═══ SOURCE INFORMATION

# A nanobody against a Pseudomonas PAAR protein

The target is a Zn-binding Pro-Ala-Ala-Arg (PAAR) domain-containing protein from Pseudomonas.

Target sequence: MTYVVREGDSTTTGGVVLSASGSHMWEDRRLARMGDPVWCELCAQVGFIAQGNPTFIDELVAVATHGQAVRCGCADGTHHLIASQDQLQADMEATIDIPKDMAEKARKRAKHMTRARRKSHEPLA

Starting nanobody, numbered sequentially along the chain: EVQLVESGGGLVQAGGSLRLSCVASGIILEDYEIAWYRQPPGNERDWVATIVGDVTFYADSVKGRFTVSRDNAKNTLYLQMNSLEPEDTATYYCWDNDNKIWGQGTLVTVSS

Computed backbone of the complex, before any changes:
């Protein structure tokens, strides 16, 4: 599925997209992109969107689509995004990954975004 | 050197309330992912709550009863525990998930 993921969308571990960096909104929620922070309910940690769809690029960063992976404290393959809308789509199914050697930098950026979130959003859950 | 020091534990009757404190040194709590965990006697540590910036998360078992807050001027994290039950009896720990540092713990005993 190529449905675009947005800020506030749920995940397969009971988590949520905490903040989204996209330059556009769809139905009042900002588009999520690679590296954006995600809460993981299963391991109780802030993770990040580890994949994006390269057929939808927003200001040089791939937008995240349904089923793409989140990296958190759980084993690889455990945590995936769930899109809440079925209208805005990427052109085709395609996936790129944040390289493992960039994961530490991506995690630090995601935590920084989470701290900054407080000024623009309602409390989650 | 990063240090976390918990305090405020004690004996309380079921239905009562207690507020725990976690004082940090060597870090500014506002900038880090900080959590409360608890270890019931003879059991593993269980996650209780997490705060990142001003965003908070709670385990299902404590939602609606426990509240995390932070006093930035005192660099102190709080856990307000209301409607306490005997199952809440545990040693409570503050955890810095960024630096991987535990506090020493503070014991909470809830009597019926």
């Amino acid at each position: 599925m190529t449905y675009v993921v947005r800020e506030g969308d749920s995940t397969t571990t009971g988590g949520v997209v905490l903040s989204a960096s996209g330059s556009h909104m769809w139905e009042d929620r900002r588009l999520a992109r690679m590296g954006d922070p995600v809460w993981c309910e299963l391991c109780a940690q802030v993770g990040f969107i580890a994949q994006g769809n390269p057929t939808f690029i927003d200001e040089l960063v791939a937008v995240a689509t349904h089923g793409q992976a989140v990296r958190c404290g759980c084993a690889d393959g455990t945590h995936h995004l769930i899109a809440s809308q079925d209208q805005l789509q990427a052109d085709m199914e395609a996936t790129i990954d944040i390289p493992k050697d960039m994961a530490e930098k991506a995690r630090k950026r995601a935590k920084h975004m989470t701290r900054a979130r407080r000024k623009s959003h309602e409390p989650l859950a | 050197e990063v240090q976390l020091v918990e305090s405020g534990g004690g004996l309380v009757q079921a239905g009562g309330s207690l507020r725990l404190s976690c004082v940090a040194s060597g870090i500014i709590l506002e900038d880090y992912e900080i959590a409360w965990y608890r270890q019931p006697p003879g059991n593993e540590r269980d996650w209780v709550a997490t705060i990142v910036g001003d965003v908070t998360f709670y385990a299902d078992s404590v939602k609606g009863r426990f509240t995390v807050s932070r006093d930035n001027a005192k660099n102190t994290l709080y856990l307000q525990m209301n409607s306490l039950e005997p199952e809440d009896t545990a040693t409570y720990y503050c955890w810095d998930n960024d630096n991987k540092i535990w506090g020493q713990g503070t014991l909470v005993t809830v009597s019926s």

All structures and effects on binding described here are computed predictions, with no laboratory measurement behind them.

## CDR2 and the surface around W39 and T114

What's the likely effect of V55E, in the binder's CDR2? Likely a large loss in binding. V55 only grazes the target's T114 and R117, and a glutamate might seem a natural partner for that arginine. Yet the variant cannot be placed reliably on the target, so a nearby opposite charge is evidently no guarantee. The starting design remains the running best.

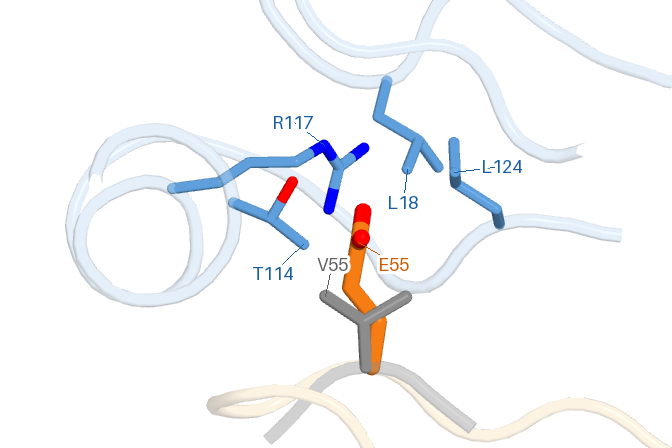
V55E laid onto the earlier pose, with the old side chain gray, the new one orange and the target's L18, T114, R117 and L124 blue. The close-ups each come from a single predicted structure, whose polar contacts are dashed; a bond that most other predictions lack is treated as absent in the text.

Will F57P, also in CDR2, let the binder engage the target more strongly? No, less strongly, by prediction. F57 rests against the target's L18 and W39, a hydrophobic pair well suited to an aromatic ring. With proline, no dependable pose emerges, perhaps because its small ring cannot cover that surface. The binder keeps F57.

══════

TASK GOAL: For every line of the data above that contains "surface", copy that line.

TASK RESULT:
## CDR2 and the surface around W39 and T114
Will F57P, also in CDR2, let the binder engage the target more strongly? No, less strongly, by prediction. F57 rests against the target's L18 and W39, a hydrophobic pair well suited to an aromatic ring. With proline, no dependable pose emerges, perhaps because its small ring cannot cover that surface. The binder keeps F57.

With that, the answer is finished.